═════ Data ═════
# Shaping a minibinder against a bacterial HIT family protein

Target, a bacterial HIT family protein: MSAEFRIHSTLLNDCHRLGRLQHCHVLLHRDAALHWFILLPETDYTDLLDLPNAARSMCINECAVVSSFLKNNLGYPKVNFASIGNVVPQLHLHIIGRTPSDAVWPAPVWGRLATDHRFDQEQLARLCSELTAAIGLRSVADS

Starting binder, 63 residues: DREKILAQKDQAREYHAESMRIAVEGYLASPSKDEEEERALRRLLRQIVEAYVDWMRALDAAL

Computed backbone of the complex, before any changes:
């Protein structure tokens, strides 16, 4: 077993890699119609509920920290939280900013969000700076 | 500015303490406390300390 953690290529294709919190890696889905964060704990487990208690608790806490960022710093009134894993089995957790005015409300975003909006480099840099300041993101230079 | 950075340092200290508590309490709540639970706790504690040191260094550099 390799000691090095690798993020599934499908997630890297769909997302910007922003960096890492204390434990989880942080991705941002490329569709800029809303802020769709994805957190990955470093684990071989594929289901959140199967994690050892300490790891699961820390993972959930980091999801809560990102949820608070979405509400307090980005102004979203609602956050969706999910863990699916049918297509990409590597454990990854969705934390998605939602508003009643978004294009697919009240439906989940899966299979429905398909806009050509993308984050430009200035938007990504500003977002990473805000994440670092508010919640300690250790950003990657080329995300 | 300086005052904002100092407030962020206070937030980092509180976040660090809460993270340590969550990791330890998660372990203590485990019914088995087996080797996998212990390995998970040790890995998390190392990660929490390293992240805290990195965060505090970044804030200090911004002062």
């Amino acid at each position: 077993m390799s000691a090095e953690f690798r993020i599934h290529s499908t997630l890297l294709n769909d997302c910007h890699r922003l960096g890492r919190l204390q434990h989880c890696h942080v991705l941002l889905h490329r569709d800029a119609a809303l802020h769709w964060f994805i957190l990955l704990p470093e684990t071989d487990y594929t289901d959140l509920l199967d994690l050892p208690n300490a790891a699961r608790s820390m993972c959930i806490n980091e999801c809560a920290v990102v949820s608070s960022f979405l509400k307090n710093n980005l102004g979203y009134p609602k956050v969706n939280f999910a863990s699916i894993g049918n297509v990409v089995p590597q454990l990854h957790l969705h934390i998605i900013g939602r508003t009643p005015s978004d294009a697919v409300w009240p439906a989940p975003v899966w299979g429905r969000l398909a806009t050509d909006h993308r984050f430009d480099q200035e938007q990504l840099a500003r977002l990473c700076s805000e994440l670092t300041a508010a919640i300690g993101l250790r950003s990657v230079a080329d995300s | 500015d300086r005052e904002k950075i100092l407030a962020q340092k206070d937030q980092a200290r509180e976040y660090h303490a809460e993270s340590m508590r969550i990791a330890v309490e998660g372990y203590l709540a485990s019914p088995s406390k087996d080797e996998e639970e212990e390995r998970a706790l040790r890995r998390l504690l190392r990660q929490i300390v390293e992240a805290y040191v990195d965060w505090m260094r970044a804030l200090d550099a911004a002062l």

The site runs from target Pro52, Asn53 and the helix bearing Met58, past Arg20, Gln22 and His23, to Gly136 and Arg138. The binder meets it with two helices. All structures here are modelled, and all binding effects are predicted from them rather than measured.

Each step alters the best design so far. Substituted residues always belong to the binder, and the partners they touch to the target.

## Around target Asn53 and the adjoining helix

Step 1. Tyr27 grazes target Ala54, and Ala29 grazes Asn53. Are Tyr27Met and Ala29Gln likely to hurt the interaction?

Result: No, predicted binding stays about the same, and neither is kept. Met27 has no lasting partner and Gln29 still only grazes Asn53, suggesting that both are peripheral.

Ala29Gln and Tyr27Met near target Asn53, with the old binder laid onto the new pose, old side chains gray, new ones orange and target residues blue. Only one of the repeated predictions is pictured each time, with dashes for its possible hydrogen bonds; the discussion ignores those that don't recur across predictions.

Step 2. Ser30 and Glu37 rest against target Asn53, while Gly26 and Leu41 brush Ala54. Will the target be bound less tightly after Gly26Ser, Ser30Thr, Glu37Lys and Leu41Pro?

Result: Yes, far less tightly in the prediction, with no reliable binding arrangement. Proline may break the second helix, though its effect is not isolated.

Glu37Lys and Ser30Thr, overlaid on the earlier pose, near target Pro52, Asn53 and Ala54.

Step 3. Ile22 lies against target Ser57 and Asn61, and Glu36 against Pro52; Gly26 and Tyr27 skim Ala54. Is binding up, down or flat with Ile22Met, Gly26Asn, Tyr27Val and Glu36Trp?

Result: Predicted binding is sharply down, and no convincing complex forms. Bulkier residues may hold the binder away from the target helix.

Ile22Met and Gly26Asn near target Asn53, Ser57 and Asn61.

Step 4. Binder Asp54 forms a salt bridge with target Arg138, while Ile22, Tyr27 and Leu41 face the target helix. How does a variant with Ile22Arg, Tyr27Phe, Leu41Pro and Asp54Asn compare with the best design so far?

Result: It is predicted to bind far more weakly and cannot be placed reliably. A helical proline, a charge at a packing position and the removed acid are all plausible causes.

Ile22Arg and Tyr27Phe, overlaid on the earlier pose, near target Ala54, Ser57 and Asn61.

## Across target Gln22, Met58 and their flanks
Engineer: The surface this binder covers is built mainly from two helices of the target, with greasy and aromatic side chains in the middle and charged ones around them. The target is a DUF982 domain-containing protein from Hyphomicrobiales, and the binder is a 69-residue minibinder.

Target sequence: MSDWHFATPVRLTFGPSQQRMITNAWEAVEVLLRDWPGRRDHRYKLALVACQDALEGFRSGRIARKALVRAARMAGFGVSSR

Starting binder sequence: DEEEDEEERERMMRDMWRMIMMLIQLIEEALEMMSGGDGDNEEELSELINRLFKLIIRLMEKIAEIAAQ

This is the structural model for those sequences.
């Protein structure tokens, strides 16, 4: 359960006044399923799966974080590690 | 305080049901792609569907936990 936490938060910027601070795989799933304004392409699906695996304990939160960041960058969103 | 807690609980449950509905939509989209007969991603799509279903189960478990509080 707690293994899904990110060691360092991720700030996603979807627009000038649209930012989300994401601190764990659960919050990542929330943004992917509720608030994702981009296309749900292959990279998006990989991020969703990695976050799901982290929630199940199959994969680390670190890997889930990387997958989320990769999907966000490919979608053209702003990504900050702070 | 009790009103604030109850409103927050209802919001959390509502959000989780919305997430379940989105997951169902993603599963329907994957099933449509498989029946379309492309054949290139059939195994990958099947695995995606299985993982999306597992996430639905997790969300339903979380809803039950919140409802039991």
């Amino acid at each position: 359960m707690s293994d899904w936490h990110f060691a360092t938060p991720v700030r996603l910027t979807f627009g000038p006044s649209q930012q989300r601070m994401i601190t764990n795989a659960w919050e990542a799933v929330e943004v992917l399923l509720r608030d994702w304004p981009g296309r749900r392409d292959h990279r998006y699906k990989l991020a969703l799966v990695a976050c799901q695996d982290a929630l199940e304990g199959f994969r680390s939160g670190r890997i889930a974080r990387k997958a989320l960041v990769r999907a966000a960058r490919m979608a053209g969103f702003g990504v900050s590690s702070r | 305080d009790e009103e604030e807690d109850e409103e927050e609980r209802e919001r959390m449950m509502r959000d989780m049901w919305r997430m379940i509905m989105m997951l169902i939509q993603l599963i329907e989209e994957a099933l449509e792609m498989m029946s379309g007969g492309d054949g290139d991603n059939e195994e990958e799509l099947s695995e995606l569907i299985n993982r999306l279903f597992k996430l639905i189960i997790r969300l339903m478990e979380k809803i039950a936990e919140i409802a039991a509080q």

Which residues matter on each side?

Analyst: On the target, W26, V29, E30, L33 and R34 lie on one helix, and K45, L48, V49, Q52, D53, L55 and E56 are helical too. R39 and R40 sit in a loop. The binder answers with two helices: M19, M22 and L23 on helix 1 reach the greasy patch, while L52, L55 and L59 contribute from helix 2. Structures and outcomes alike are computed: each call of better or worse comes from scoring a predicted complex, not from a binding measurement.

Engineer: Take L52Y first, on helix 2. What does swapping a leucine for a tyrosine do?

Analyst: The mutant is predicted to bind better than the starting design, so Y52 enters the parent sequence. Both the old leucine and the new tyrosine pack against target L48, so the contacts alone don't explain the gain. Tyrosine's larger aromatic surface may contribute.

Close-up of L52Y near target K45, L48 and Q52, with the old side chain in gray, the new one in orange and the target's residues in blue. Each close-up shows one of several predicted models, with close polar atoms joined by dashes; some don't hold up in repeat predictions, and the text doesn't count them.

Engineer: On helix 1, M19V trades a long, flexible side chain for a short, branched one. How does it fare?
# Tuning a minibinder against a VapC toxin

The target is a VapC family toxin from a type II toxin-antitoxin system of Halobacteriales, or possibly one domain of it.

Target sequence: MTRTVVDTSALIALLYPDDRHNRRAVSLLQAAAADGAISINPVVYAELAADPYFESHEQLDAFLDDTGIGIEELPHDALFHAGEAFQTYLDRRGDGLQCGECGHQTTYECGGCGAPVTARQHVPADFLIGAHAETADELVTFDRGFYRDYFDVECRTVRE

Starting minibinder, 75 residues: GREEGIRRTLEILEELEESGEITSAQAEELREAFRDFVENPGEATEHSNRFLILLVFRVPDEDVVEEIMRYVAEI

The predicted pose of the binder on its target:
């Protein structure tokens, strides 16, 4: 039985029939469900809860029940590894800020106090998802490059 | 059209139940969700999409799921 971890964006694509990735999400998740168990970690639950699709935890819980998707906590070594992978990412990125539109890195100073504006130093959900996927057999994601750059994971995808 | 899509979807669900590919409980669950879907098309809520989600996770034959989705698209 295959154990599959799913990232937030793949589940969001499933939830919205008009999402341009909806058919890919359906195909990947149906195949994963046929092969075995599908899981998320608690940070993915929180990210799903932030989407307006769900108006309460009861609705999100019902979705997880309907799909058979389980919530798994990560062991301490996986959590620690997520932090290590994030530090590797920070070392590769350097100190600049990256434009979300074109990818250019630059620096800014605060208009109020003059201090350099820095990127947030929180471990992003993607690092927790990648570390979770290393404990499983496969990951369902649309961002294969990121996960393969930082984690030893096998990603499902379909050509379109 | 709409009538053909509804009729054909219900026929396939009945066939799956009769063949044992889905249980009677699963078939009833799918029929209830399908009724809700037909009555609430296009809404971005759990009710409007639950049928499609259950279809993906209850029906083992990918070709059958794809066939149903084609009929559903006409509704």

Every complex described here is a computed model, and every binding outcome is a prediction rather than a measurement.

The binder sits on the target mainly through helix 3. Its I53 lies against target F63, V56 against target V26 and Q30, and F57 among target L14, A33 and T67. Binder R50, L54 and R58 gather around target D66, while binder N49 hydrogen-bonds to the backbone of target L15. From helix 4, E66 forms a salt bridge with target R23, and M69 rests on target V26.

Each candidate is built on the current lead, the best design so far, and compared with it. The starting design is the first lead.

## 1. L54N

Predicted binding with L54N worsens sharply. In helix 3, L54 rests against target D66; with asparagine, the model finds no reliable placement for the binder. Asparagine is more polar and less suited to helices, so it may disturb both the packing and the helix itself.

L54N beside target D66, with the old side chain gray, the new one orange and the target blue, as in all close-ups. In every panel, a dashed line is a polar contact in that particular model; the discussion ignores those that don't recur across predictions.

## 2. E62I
═════
### Assignment
Take the listing from its first line to the line containing "Computed backbone of". Reproduce those lines exactly and nothing else.

### Problem solution
# Shaping a minibinder against a bacterial HIT family protein

Target, a bacterial HIT family protein: MSAEFRIHSTLLNDCHRLGRLQHCHVLLHRDAALHWFILLPETDYTDLLDLPNAARSMCINECAVVSSFLKNNLGYPKVNFASIGNVVPQLHLHIIGRTPSDAVWPAPVWGRLATDHRFDQEQLARLCSELTAAIGLRSVADS

Starting binder, 63 residues: DREKILAQKDQAREYHAESMRIAVEGYLASPSKDEEEERALRRLLRQIVEAYVDWMRALDAAL

Computed backbone of the complex, before any changes:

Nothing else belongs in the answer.